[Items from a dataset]
------------------------------------
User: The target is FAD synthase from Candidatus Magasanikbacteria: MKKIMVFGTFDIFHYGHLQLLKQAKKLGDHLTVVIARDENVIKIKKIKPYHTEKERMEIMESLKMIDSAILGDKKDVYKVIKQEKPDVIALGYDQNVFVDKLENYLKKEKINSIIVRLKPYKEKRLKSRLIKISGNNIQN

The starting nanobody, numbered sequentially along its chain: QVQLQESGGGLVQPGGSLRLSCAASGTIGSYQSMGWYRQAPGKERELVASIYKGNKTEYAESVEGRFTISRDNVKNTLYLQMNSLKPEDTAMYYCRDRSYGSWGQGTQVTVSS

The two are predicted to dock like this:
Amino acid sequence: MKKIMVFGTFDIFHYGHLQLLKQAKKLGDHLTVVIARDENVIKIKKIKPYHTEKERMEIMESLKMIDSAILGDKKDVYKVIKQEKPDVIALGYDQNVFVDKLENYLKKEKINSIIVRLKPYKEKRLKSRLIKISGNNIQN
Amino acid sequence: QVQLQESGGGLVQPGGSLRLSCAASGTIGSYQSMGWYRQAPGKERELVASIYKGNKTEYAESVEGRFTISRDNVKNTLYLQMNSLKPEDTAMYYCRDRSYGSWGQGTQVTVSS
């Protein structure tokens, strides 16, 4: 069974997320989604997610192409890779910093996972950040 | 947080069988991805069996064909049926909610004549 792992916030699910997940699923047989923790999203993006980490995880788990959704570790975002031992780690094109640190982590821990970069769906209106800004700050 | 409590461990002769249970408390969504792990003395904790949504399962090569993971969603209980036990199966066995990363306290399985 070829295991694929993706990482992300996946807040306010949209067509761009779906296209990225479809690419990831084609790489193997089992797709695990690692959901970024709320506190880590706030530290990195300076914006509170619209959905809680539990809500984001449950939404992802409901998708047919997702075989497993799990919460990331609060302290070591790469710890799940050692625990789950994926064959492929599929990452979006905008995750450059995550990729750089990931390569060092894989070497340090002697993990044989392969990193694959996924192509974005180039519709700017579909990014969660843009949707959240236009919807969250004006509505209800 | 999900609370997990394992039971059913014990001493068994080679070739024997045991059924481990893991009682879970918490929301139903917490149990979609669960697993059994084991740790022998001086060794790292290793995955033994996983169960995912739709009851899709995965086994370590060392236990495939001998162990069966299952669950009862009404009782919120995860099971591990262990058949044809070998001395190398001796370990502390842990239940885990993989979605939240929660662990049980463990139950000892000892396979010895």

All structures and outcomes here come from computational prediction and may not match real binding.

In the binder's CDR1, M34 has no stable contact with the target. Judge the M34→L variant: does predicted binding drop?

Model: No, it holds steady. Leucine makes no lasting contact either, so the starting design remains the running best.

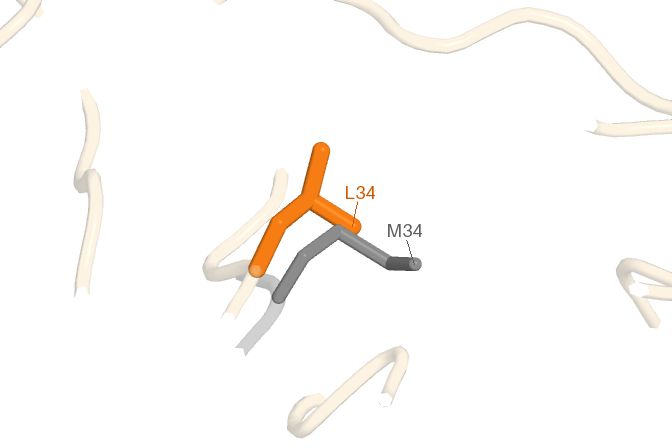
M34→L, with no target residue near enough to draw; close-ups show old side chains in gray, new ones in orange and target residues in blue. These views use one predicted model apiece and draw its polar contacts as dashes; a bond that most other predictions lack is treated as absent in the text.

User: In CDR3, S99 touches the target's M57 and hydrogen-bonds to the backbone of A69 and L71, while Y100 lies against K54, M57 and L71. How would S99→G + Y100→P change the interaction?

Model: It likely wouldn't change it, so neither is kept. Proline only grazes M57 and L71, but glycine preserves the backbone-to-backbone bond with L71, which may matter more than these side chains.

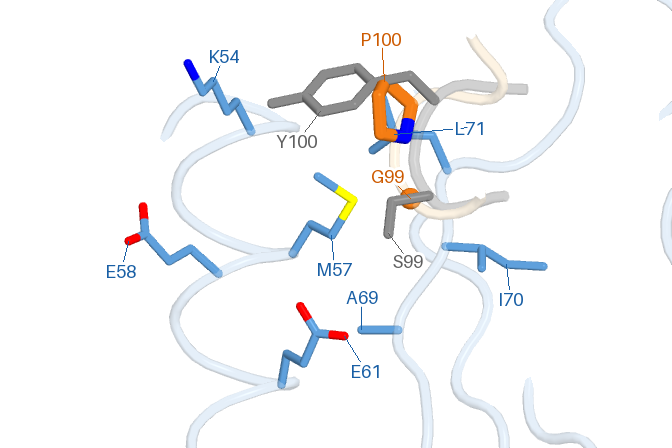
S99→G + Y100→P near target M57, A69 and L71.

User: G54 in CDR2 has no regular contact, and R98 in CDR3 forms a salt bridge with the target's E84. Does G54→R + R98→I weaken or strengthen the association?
------------------------------------
**Problem description:** Transcribe each line of the data above, unaltered, from the one where "In the binder's" appears to the one where "Model: No, it" appears, inclusive of both.

**Solution to the exercise:**
In the binder's CDR1, M34 has no stable contact with the target. Judge the M34→L variant: does predicted binding drop?

Model: No, it holds steady. Leucine makes no lasting contact either, so the starting design remains the running best.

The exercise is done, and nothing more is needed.